Eine vom Magazin "Stern" in Auftrag gegebenen Umfrage hatte ergeben, dass sich 72 Prozent der Bundesbürger für die Einführung einer zusätzlichen Steuer für krisenbedingte Übergewinne aussprechen. In der Diskussion um eine Übergewinnsteuer für Unternehmen, die in der Krise profitieren, warnt der Wirtschaftsethiker Joachim Fetzer jedoch vor überzogenen Erwartungen an den Staat. 

Der Staat habe nicht die Macht, Unternehmen für ihr "unanständiges Verhalten" angemessen zu bestrafen. Dazu müsste er wissen, wie genau die Preisfindung zustande kommt und wie die Kostenstrukturen innerhalb der Unternehmen sind, um definieren zu können, ab wann ein Übergewinn vorliege. Für Strafen seien außerdem Gerichte zuständig.

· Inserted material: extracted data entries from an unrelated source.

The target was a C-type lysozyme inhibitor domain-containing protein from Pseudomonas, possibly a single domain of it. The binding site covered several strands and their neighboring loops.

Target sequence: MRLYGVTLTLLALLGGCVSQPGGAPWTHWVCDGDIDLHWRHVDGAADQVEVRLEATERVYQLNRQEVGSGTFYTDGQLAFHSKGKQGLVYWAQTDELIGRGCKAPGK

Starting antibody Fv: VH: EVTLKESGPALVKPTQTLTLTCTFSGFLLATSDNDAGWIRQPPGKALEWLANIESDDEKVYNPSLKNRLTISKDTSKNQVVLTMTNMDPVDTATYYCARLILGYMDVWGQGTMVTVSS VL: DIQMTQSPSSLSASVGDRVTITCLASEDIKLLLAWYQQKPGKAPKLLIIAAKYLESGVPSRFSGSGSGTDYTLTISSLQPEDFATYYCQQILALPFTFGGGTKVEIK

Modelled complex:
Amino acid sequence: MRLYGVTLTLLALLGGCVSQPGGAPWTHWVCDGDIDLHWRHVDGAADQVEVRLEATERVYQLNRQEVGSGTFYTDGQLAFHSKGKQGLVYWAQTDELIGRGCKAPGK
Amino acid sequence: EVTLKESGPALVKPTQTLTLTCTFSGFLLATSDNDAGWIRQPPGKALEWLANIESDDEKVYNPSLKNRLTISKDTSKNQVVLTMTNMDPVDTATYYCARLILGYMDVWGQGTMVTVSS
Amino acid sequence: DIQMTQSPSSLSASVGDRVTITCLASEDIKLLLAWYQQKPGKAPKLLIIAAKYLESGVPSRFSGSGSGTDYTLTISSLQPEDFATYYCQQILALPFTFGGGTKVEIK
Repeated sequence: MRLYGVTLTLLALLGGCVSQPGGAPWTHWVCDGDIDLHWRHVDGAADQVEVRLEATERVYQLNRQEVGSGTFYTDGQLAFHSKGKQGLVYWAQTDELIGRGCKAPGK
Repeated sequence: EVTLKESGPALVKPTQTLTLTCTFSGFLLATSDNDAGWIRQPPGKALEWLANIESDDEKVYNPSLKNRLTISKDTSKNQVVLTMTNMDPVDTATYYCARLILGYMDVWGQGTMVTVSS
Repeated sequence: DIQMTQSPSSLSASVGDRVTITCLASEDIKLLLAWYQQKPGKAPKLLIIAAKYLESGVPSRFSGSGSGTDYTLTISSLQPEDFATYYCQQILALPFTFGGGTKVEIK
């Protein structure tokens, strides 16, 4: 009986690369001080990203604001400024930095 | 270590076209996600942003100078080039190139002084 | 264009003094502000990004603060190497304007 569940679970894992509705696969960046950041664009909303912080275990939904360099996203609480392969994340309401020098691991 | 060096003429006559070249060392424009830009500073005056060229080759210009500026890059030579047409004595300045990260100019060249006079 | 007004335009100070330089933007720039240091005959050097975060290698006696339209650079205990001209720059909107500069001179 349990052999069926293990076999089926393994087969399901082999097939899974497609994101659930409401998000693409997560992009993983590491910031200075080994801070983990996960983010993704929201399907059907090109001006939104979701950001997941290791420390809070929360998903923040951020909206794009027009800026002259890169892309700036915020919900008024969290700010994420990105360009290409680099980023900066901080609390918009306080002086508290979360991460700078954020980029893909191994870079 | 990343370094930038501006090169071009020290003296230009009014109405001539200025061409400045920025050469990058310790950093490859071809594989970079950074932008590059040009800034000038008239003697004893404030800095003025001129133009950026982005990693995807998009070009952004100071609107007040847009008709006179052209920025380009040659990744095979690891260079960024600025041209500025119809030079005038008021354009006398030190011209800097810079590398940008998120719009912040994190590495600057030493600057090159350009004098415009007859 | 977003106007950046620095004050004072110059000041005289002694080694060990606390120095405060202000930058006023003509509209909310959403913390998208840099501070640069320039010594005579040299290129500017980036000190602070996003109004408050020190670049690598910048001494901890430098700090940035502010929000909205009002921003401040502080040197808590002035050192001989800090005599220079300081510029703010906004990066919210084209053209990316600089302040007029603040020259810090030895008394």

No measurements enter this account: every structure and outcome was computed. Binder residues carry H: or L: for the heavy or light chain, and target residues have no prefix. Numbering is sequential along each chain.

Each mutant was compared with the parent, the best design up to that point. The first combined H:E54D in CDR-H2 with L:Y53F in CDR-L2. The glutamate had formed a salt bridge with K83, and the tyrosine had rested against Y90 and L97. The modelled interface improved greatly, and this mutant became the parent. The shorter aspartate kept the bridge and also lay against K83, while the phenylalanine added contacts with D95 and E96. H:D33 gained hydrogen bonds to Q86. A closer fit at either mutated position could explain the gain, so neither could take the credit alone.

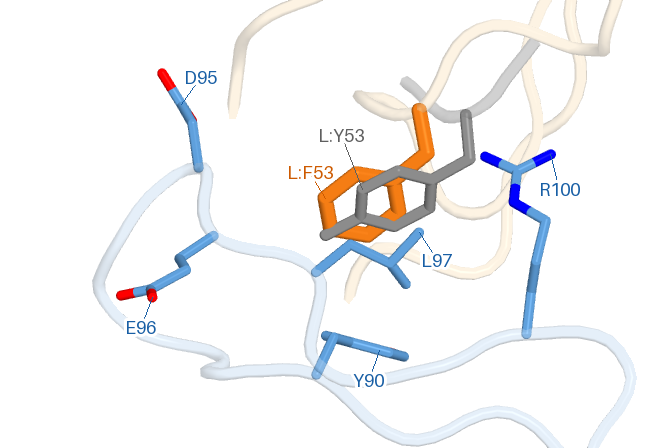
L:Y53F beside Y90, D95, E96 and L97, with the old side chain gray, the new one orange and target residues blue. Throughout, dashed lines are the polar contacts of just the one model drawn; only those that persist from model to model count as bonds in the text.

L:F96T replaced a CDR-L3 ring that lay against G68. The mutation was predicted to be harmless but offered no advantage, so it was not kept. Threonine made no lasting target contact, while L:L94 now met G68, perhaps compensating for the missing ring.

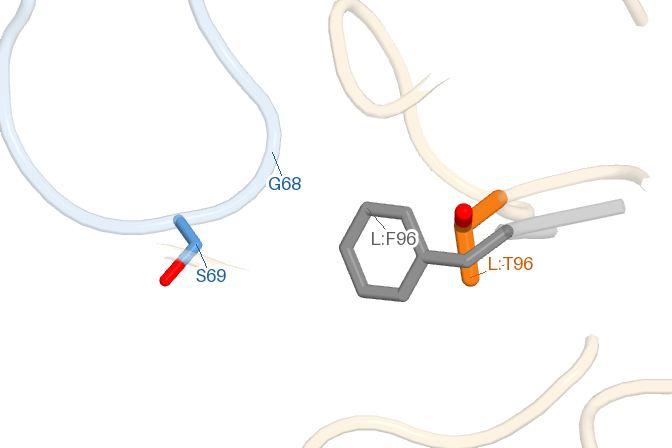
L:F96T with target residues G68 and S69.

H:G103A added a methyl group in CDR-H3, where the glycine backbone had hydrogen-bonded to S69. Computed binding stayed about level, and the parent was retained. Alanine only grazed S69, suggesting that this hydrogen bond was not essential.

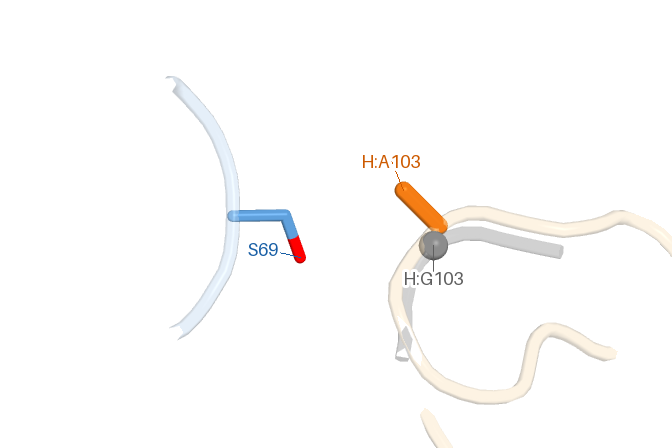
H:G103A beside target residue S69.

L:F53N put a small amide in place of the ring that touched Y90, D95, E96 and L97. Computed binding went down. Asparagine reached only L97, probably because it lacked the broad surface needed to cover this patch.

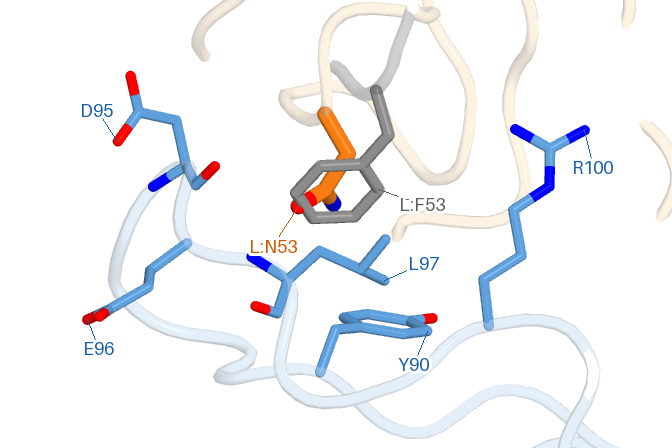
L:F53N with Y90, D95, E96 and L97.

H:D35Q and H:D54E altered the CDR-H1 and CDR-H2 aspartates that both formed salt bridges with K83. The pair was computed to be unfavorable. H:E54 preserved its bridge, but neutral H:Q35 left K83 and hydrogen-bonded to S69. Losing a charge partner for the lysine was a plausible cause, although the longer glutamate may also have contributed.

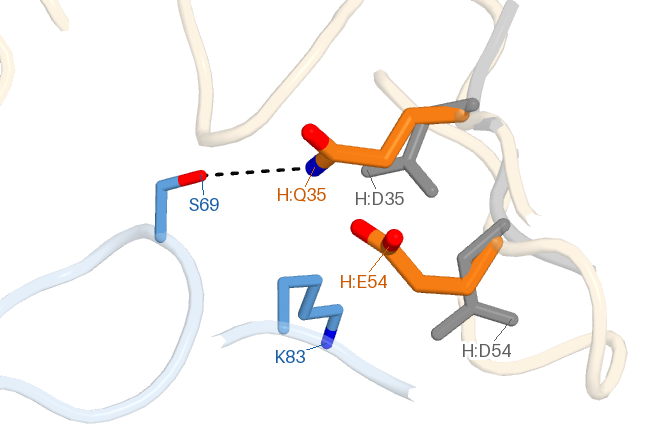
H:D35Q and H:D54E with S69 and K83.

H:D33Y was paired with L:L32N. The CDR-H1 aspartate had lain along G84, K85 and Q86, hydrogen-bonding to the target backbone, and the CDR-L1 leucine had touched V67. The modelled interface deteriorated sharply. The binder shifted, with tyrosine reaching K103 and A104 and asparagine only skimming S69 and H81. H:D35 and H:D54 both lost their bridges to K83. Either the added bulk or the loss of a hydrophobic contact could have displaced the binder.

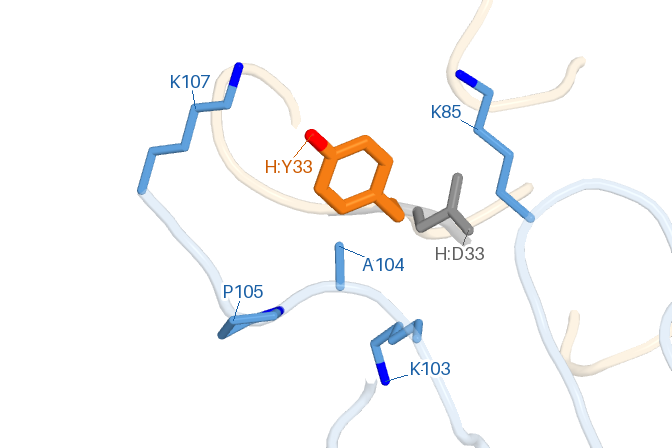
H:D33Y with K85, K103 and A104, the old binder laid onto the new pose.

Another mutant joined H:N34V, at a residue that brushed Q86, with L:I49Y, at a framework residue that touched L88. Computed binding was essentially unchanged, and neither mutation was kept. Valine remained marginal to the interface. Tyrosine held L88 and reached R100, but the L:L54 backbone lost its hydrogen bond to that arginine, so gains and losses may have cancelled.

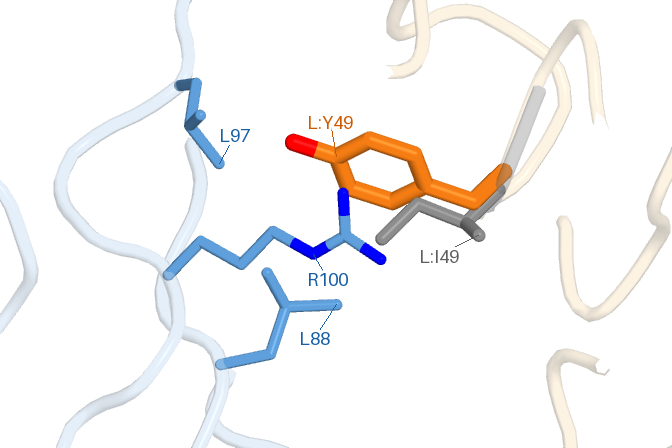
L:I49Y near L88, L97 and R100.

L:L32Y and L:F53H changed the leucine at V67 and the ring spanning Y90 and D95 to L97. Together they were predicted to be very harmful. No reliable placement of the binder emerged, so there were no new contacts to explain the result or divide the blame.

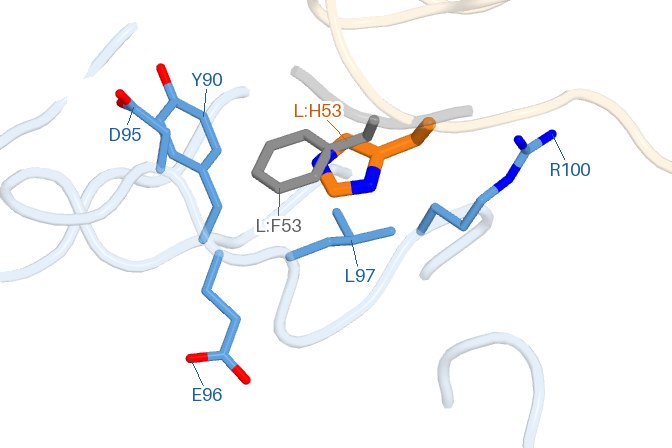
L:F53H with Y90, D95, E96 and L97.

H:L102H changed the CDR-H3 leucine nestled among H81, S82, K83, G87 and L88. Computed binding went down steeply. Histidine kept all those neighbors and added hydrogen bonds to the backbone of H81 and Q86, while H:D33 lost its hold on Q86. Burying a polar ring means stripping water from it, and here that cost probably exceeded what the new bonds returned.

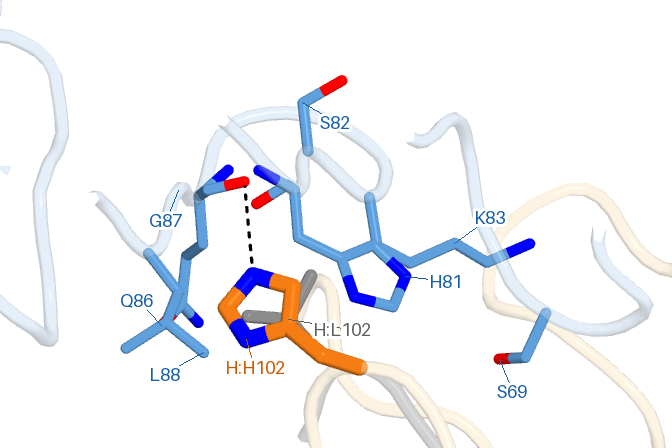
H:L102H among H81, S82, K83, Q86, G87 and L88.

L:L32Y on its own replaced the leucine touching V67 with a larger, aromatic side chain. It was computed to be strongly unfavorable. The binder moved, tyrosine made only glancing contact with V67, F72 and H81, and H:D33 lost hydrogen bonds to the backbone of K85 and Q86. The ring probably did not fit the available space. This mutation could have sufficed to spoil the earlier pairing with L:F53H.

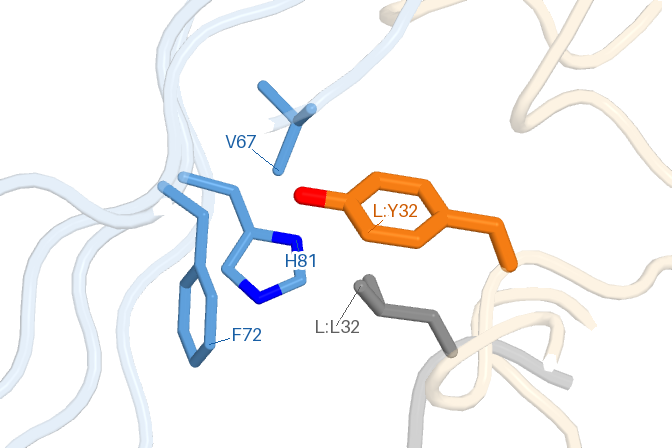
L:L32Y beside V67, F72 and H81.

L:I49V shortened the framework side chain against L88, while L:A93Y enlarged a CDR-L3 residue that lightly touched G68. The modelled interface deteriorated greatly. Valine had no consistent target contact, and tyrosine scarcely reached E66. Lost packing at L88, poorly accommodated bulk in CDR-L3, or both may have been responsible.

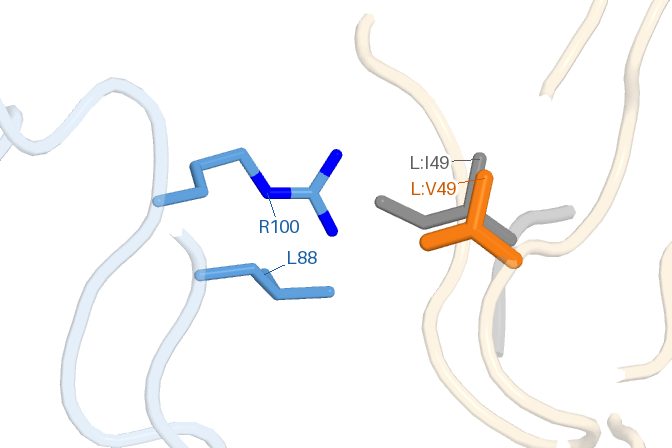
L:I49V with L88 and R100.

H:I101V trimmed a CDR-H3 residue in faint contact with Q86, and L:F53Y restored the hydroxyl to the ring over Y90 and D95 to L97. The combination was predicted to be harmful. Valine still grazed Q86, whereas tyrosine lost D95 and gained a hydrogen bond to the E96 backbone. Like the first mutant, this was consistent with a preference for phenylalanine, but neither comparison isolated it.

"Aktive Preisbeeinflussung ist mit Sozialer Marktwirtschaft überhaupt nicht vereinbar."

Herr Fetzer, in der Sozialen Marktwirtschaft ist ein Eingreifen des Staates in bestimmten Situationen durchaus vorgesehen. Ab wann kann und sollte der Staat aktiv werden?

Fetzer: Der Staat muss vor allem die Voraussetzungen für Märkte und ihr Funktionieren schaffen. Wenn er doch mal eingreift, sollten damit ein Problem gelöst und dabei die Marktprozesse möglichst wenig gestört werden. Aktive und vor allem kurzfristige Preisbeeinflussung ist mit Sozialer Marktwirtschaft überhaupt nicht vereinbar.

In der Corona-Krise hat der Staat kurzfristig mit Rettungsschirmen für Unternehmen eingegriffen. Was ist der Unterschied zur aktuellen Krise, die durch den Krieg gegen die Ukraine entstanden ist?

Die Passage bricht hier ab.